Leave the pictures out and give every entry again exactly.
━━━ RECORDED DATA ━━━
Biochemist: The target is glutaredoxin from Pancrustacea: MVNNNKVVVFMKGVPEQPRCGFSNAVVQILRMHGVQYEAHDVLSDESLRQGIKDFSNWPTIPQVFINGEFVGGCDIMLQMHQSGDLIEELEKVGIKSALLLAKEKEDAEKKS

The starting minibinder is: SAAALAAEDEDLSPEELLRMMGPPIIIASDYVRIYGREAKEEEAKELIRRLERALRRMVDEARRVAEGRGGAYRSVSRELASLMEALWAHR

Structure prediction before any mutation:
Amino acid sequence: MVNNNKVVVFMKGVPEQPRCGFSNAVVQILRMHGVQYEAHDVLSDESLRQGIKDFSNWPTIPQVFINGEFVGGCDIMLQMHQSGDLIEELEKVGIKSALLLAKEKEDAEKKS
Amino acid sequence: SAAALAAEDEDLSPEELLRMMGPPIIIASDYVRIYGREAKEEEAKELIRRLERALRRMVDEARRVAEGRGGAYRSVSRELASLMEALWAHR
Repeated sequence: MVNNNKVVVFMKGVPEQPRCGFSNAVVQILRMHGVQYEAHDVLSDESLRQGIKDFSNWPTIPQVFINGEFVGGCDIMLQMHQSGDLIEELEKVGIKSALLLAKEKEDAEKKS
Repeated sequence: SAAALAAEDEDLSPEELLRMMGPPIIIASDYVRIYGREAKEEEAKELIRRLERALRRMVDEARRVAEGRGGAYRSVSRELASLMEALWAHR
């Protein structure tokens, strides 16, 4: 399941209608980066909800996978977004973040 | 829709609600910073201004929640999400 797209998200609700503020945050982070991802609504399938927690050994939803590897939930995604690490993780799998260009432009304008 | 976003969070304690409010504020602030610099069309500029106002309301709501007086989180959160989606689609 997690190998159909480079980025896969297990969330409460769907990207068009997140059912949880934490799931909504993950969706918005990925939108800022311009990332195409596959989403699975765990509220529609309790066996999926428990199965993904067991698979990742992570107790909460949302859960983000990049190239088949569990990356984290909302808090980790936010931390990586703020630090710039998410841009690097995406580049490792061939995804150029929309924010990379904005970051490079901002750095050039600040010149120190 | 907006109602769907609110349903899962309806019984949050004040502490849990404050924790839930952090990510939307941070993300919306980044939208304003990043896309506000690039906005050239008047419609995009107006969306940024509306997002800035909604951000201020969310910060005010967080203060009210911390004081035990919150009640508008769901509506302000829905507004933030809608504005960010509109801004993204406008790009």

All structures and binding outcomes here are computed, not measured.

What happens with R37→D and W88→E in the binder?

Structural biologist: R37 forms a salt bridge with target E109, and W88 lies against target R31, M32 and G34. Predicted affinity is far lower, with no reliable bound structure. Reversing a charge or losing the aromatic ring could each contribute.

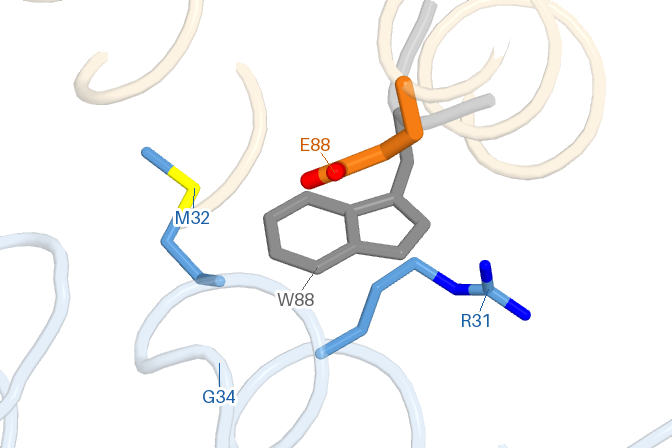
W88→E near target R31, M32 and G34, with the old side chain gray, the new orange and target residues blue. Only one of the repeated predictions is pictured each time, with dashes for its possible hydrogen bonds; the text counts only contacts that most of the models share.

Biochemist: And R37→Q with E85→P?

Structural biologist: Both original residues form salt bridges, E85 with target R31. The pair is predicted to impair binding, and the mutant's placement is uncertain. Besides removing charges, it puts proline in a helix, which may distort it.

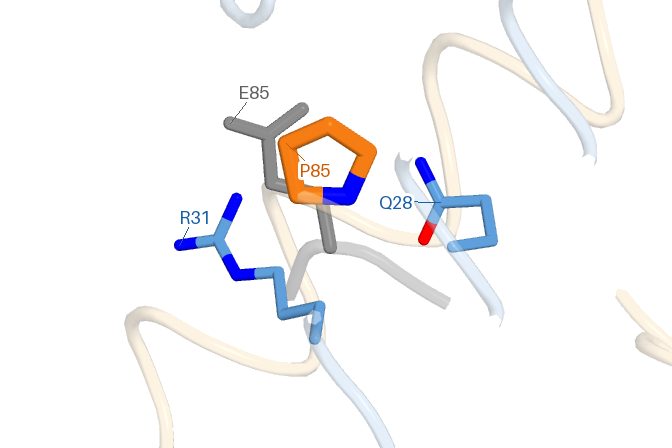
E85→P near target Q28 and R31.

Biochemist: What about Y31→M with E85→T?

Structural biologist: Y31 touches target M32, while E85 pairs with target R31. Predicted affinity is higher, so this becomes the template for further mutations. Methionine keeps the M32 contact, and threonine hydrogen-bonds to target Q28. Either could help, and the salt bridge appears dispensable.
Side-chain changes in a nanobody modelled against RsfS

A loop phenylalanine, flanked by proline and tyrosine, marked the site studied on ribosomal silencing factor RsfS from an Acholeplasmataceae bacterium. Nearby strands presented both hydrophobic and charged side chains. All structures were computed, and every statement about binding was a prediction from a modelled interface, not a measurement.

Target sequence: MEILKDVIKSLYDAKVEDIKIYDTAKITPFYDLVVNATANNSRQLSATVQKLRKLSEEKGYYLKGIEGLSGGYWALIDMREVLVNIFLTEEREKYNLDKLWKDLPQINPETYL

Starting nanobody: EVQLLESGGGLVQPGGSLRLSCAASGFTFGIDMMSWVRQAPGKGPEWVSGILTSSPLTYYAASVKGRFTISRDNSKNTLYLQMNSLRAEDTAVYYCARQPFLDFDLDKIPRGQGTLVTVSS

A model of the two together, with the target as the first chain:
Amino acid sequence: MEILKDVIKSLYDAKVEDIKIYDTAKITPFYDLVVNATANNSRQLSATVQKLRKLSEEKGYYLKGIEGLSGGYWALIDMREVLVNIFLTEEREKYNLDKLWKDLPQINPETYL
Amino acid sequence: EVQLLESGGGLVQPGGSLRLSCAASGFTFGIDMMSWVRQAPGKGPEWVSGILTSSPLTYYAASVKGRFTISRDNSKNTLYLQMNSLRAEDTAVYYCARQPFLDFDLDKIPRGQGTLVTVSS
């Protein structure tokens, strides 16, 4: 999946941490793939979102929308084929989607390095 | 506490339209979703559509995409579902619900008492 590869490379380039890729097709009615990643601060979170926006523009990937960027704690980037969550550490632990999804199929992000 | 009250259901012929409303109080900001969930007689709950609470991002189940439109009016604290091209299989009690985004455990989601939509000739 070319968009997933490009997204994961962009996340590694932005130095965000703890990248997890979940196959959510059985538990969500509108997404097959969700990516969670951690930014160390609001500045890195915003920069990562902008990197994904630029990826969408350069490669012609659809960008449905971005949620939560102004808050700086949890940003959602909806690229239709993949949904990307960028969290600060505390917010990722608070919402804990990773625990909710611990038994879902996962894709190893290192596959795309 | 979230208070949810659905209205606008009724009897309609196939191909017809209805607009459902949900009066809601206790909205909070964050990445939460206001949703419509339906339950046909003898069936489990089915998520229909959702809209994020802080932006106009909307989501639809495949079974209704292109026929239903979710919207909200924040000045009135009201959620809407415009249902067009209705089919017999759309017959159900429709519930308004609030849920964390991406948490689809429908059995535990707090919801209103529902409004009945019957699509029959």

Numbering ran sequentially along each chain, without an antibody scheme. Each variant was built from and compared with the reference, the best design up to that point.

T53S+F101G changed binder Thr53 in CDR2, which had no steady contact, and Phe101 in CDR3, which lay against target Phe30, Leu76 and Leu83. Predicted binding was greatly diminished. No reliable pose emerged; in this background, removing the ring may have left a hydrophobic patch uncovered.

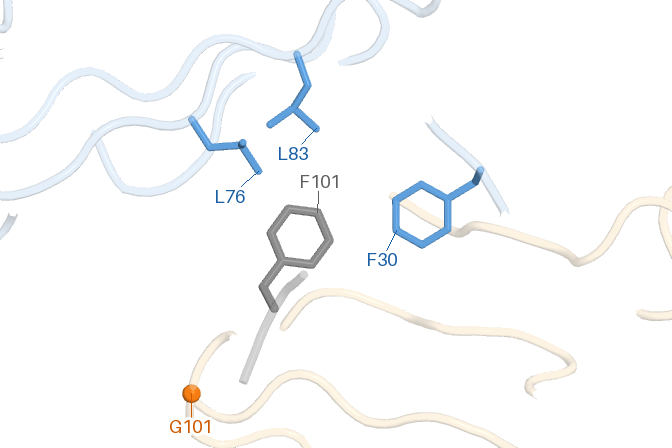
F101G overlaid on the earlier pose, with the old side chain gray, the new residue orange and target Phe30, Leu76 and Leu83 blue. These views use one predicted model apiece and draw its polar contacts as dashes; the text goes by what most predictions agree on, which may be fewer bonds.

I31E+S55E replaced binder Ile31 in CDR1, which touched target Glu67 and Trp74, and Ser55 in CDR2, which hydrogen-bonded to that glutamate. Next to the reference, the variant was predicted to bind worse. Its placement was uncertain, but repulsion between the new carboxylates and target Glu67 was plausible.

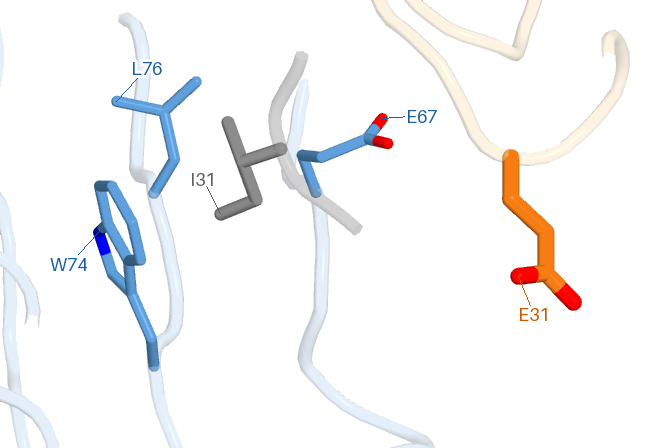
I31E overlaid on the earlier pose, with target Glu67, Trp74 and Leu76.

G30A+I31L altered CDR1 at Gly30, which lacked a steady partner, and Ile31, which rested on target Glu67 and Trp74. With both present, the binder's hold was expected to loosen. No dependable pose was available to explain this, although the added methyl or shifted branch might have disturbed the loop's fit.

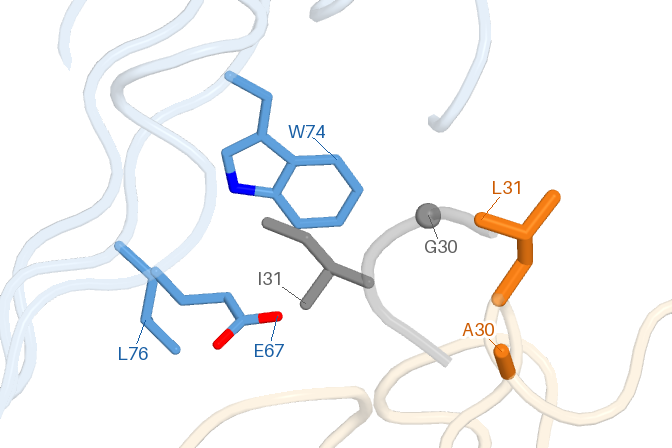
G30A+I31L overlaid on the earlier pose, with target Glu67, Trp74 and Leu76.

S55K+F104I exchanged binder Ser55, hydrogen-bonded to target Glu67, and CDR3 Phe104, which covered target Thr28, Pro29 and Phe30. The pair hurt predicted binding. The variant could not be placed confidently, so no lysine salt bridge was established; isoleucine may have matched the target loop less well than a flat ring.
━━━
OUTPUT:
Biochemist: The target is glutaredoxin from Pancrustacea: MVNNNKVVVFMKGVPEQPRCGFSNAVVQILRMHGVQYEAHDVLSDESLRQGIKDFSNWPTIPQVFINGEFVGGCDIMLQMHQSGDLIEELEKVGIKSALLLAKEKEDAEKKS

The starting minibinder is: SAAALAAEDEDLSPEELLRMMGPPIIIASDYVRIYGREAKEEEAKELIRRLERALRRMVDEARRVAEGRGGAYRSVSRELASLMEALWAHR

Structure prediction before any mutation:
Amino acid sequence: MVNNNKVVVFMKGVPEQPRCGFSNAVVQILRMHGVQYEAHDVLSDESLRQGIKDFSNWPTIPQVFINGEFVGGCDIMLQMHQSGDLIEELEKVGIKSALLLAKEKEDAEKKS
Amino acid sequence: SAAALAAEDEDLSPEELLRMMGPPIIIASDYVRIYGREAKEEEAKELIRRLERALRRMVDEARRVAEGRGGAYRSVSRELASLMEALWAHR
Repeated sequence: MVNNNKVVVFMKGVPEQPRCGFSNAVVQILRMHGVQYEAHDVLSDESLRQGIKDFSNWPTIPQVFINGEFVGGCDIMLQMHQSGDLIEELEKVGIKSALLLAKEKEDAEKKS
Repeated sequence: SAAALAAEDEDLSPEELLRMMGPPIIIASDYVRIYGREAKEEEAKELIRRLERALRRMVDEARRVAEGRGGAYRSVSRELASLMEALWAHR
């Protein structure tokens, strides 16, 4: 399941209608980066909800996978977004973040 | 829709609600910073201004929640999400 797209998200609700503020945050982070991802609504399938927690050994939803590897939930995604690490993780799998260009432009304008 | 976003969070304690409010504020602030610099069309500029106002309301709501007086989180959160989606689609 997690190998159909480079980025896969297990969330409460769907990207068009997140059912949880934490799931909504993950969706918005990925939108800022311009990332195409596959989403699975765990509220529609309790066996999926428990199965993904067991698979990742992570107790909460949302859960983000990049190239088949569990990356984290909302808090980790936010931390990586703020630090710039998410841009690097995406580049490792061939995804150029929309924010990379904005970051490079901002750095050039600040010149120190 | 907006109602769907609110349903899962309806019984949050004040502490849990404050924790839930952090990510939307941070993300919306980044939208304003990043896309506000690039906005050239008047419609995009107006969306940024509306997002800035909604951000201020969310910060005010967080203060009210911390004081035990919150009640508008769901509506302000829905507004933030809608504005960010509109801004993204406008790009």

All structures and binding outcomes here are computed, not measured.

What happens with R37→D and W88→E in the binder?

Structural biologist: R37 forms a salt bridge with target E109, and W88 lies against target R31, M32 and G34. Predicted affinity is far lower, with no reliable bound structure. Reversing a charge or losing the aromatic ring could each contribute.

W88→E near target R31, M32 and G34, with the old side chain gray, the new orange and target residues blue. Only one of the repeated predictions is pictured each time, with dashes for its possible hydrogen bonds; the text counts only contacts that most of the models share.

Biochemist: And R37→Q with E85→P?

Structural biologist: Both original residues form salt bridges, E85 with target R31. The pair is predicted to impair binding, and the mutant's placement is uncertain. Besides removing charges, it puts proline in a helix, which may distort it.

E85→P near target Q28 and R31.

Biochemist: What about Y31→M with E85→T?

Structural biologist: Y31 touches target M32, while E85 pairs with target R31. Predicted affinity is higher, so this becomes the template for further mutations. Methionine keeps the M32 contact, and threonine hydrogen-bonds to target Q28. Either could help, and the salt bridge appears dispensable.
Side-chain changes in a nanobody modelled against RsfS

A loop phenylalanine, flanked by proline and tyrosine, marked the site studied on ribosomal silencing factor RsfS from an Acholeplasmataceae bacterium. Nearby strands presented both hydrophobic and charged side chains. All structures were computed, and every statement about binding was a prediction from a modelled interface, not a measurement.

Target sequence: MEILKDVIKSLYDAKVEDIKIYDTAKITPFYDLVVNATANNSRQLSATVQKLRKLSEEKGYYLKGIEGLSGGYWALIDMREVLVNIFLTEEREKYNLDKLWKDLPQINPETYL

Starting nanobody: EVQLLESGGGLVQPGGSLRLSCAASGFTFGIDMMSWVRQAPGKGPEWVSGILTSSPLTYYAASVKGRFTISRDNSKNTLYLQMNSLRAEDTAVYYCARQPFLDFDLDKIPRGQGTLVTVSS

A model of the two together, with the target as the first chain:
Amino acid sequence: MEILKDVIKSLYDAKVEDIKIYDTAKITPFYDLVVNATANNSRQLSATVQKLRKLSEEKGYYLKGIEGLSGGYWALIDMREVLVNIFLTEEREKYNLDKLWKDLPQINPETYL
Amino acid sequence: EVQLLESGGGLVQPGGSLRLSCAASGFTFGIDMMSWVRQAPGKGPEWVSGILTSSPLTYYAASVKGRFTISRDNSKNTLYLQMNSLRAEDTAVYYCARQPFLDFDLDKIPRGQGTLVTVSS
């Protein structure tokens, strides 16, 4: 999946941490793939979102929308084929989607390095 | 506490339209979703559509995409579902619900008492 590869490379380039890729097709009615990643601060979170926006523009990937960027704690980037969550550490632990999804199929992000 | 009250259901012929409303109080900001969930007689709950609470991002189940439109009016604290091209299989009690985004455990989601939509000739 070319968009997933490009997204994961962009996340590694932005130095965000703890990248997890979940196959959510059985538990969500509108997404097959969700990516969670951690930014160390609001500045890195915003920069990562902008990197994904630029990826969408350069490669012609659809960008449905971005949620939560102004808050700086949890940003959602909806690229239709993949949904990307960028969290600060505390917010990722608070919402804990990773625990909710611990038994879902996962894709190893290192596959795309 | 979230208070949810659905209205606008009724009897309609196939191909017809209805607009459902949900009066809601206790909205909070964050990445939460206001949703419509339906339950046909003898069936489990089915998520229909959702809209994020802080932006106009909307989501639809495949079974209704292109026929239903979710919207909200924040000045009135009201959620809407415009249902067009209705089919017999759309017959159900429709519930308004609030849920964390991406948490689809429908059995535990707090919801209103529902409004009945019957699509029959």

Numbering ran sequentially along each chain, without an antibody scheme. Each variant was built from and compared with the reference, the best design up to that point.

T53S+F101G changed binder Thr53 in CDR2, which had no steady contact, and Phe101 in CDR3, which lay against target Phe30, Leu76 and Leu83. Predicted binding was greatly diminished. No reliable pose emerged; in this background, removing the ring may have left a hydrophobic patch uncovered.

F101G overlaid on the earlier pose, with the old side chain gray, the new residue orange and target Phe30, Leu76 and Leu83 blue. These views use one predicted model apiece and draw its polar contacts as dashes; the text goes by what most predictions agree on, which may be fewer bonds.

I31E+S55E replaced binder Ile31 in CDR1, which touched target Glu67 and Trp74, and Ser55 in CDR2, which hydrogen-bonded to that glutamate. Next to the reference, the variant was predicted to bind worse. Its placement was uncertain, but repulsion between the new carboxylates and target Glu67 was plausible.

I31E overlaid on the earlier pose, with target Glu67, Trp74 and Leu76.

G30A+I31L altered CDR1 at Gly30, which lacked a steady partner, and Ile31, which rested on target Glu67 and Trp74. With both present, the binder's hold was expected to loosen. No dependable pose was available to explain this, although the added methyl or shifted branch might have disturbed the loop's fit.

G30A+I31L overlaid on the earlier pose, with target Glu67, Trp74 and Leu76.

S55K+F104I exchanged binder Ser55, hydrogen-bonded to target Glu67, and CDR3 Phe104, which covered target Thr28, Pro29 and Phe30. The pair hurt predicted binding. The variant could not be placed confidently, so no lysine salt bridge was established; isoleucine may have matched the target loop less well than a flat ring.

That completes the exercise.